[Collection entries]
★ ★ ★ ★ ★ ★ ★

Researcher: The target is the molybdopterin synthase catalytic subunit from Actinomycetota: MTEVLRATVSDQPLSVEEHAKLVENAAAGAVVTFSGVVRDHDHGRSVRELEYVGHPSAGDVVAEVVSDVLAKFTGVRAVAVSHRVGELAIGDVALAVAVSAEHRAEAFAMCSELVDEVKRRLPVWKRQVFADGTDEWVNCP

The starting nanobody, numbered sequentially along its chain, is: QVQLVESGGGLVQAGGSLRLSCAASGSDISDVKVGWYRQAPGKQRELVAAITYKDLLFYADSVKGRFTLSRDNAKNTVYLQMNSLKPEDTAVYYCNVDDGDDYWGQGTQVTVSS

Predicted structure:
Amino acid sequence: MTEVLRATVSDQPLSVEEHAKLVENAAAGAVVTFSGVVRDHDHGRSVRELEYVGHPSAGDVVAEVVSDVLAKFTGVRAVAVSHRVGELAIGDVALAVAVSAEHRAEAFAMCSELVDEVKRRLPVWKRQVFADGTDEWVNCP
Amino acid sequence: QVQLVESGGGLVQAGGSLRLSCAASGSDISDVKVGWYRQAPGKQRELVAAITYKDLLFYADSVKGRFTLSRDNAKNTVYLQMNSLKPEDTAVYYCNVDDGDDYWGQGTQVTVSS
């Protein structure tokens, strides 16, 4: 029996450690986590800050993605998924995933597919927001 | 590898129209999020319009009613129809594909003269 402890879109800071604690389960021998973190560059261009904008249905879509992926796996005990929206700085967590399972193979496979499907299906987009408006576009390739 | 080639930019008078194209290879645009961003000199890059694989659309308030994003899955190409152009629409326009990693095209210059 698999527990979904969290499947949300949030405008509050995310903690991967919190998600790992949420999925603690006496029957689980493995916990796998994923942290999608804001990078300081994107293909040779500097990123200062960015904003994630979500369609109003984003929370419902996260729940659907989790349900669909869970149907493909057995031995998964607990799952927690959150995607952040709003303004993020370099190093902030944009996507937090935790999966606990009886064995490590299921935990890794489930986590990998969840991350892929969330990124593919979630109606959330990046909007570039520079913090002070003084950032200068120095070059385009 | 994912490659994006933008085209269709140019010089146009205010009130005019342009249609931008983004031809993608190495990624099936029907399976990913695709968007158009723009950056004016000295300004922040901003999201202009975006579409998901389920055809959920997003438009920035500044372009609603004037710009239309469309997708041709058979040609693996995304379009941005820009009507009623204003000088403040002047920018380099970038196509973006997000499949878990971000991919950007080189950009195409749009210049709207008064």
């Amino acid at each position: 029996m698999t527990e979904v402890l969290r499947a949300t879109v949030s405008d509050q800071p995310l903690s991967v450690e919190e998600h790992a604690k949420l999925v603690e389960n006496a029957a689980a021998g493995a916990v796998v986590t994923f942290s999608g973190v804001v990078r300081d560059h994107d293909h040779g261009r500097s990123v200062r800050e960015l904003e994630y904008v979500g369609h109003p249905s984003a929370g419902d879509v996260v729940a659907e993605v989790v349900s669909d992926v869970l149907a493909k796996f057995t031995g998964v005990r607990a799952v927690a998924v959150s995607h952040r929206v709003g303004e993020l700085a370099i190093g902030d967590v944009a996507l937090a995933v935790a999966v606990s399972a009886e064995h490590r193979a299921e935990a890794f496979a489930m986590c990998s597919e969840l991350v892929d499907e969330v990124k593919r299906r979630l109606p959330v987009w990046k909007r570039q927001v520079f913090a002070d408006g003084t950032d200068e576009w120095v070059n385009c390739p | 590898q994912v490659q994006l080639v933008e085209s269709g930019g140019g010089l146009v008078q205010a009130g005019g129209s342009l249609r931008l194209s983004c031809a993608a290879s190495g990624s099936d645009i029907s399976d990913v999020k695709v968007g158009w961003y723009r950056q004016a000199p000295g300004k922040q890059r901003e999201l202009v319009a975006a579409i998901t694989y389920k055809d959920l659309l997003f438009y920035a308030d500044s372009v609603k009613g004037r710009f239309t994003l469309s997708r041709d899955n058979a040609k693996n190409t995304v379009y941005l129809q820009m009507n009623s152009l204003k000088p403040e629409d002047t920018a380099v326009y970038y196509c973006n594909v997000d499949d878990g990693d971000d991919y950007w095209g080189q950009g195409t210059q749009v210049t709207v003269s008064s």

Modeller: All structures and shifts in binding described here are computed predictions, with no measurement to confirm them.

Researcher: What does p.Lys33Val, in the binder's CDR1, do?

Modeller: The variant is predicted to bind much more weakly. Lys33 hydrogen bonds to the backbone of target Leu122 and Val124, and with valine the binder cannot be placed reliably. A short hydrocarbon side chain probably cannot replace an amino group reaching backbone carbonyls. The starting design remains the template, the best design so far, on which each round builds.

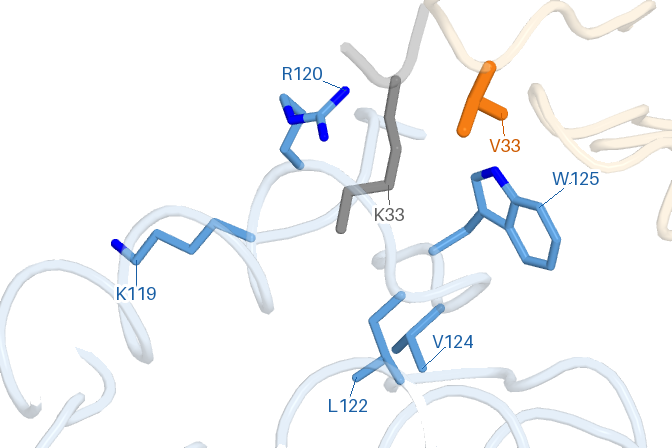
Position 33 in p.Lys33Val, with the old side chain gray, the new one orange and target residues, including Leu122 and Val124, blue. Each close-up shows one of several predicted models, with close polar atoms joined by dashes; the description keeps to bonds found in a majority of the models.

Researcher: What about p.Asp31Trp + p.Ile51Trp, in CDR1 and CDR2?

★ ★ ★ ★ ★ ★ ★

■ The problem ■
Set down the records in full and exactly. Do not carry over any image.

■ Result for this task ■
Researcher: The target is the molybdopterin synthase catalytic subunit from Actinomycetota: MTEVLRATVSDQPLSVEEHAKLVENAAAGAVVTFSGVVRDHDHGRSVRELEYVGHPSAGDVVAEVVSDVLAKFTGVRAVAVSHRVGELAIGDVALAVAVSAEHRAEAFAMCSELVDEVKRRLPVWKRQVFADGTDEWVNCP

The starting nanobody, numbered sequentially along its chain, is: QVQLVESGGGLVQAGGSLRLSCAASGSDISDVKVGWYRQAPGKQRELVAAITYKDLLFYADSVKGRFTLSRDNAKNTVYLQMNSLKPEDTAVYYCNVDDGDDYWGQGTQVTVSS

Predicted structure:
Amino acid sequence: MTEVLRATVSDQPLSVEEHAKLVENAAAGAVVTFSGVVRDHDHGRSVRELEYVGHPSAGDVVAEVVSDVLAKFTGVRAVAVSHRVGELAIGDVALAVAVSAEHRAEAFAMCSELVDEVKRRLPVWKRQVFADGTDEWVNCP
Amino acid sequence: QVQLVESGGGLVQAGGSLRLSCAASGSDISDVKVGWYRQAPGKQRELVAAITYKDLLFYADSVKGRFTLSRDNAKNTVYLQMNSLKPEDTAVYYCNVDDGDDYWGQGTQVTVSS
């Protein structure tokens, strides 16, 4: 029996450690986590800050993605998924995933597919927001 | 590898129209999020319009009613129809594909003269 402890879109800071604690389960021998973190560059261009904008249905879509992926796996005990929206700085967590399972193979496979499907299906987009408006576009390739 | 080639930019008078194209290879645009961003000199890059694989659309308030994003899955190409152009629409326009990693095209210059 698999527990979904969290499947949300949030405008509050995310903690991967919190998600790992949420999925603690006496029957689980493995916990796998994923942290999608804001990078300081994107293909040779500097990123200062960015904003994630979500369609109003984003929370419902996260729940659907989790349900669909869970149907493909057995031995998964607990799952927690959150995607952040709003303004993020370099190093902030944009996507937090935790999966606990009886064995490590299921935990890794489930986590990998969840991350892929969330990124593919979630109606959330990046909007570039520079913090002070003084950032200068120095070059385009 | 994912490659994006933008085209269709140019010089146009205010009130005019342009249609931008983004031809993608190495990624099936029907399976990913695709968007158009723009950056004016000295300004922040901003999201202009975006579409998901389920055809959920997003438009920035500044372009609603004037710009239309469309997708041709058979040609693996995304379009941005820009009507009623204003000088403040002047920018380099970038196509973006997000499949878990971000991919950007080189950009195409749009210049709207008064």
């Amino acid at each position: 029996m698999t527990e979904v402890l969290r499947a949300t879109v949030s405008d509050q800071p995310l903690s991967v450690e919190e998600h790992a604690k949420l999925v603690e389960n006496a029957a689980a021998g493995a916990v796998v986590t994923f942290s999608g973190v804001v990078r300081d560059h994107d293909h040779g261009r500097s990123v200062r800050e960015l904003e994630y904008v979500g369609h109003p249905s984003a929370g419902d879509v996260v729940a659907e993605v989790v349900s669909d992926v869970l149907a493909k796996f057995t031995g998964v005990r607990a799952v927690a998924v959150s995607h952040r929206v709003g303004e993020l700085a370099i190093g902030d967590v944009a996507l937090a995933v935790a999966v606990s399972a009886e064995h490590r193979a299921e935990a890794f496979a489930m986590c990998s597919e969840l991350v892929d499907e969330v990124k593919r299906r979630l109606p959330v987009w990046k909007r570039q927001v520079f913090a002070d408006g003084t950032d200068e576009w120095v070059n385009c390739p | 590898q994912v490659q994006l080639v933008e085209s269709g930019g140019g010089l146009v008078q205010a009130g005019g129209s342009l249609r931008l194209s983004c031809a993608a290879s190495g990624s099936d645009i029907s399976d990913v999020k695709v968007g158009w961003y723009r950056q004016a000199p000295g300004k922040q890059r901003e999201l202009v319009a975006a579409i998901t694989y389920k055809d959920l659309l997003f438009y920035a308030d500044s372009v609603k009613g004037r710009f239309t994003l469309s997708r041709d899955n058979a040609k693996n190409t995304v379009y941005l129809q820009m009507n009623s152009l204003k000088p403040e629409d002047t920018a380099v326009y970038y196509c973006n594909v997000d499949d878990g990693d971000d991919y950007w095209g080189q950009g195409t210059q749009v210049t709207v003269s008064s």

Modeller: All structures and shifts in binding described here are computed predictions, with no measurement to confirm them.

Researcher: What does p.Lys33Val, in the binder's CDR1, do?

Modeller: The variant is predicted to bind much more weakly. Lys33 hydrogen bonds to the backbone of target Leu122 and Val124, and with valine the binder cannot be placed reliably. A short hydrocarbon side chain probably cannot replace an amino group reaching backbone carbonyls. The starting design remains the template, the best design so far, on which each round builds.

Position 33 in p.Lys33Val, with the old side chain gray, the new one orange and target residues, including Leu122 and Val124, blue. Each close-up shows one of several predicted models, with close polar atoms joined by dashes; the description keeps to bonds found in a majority of the models.

Researcher: What about p.Asp31Trp + p.Ile51Trp, in CDR1 and CDR2?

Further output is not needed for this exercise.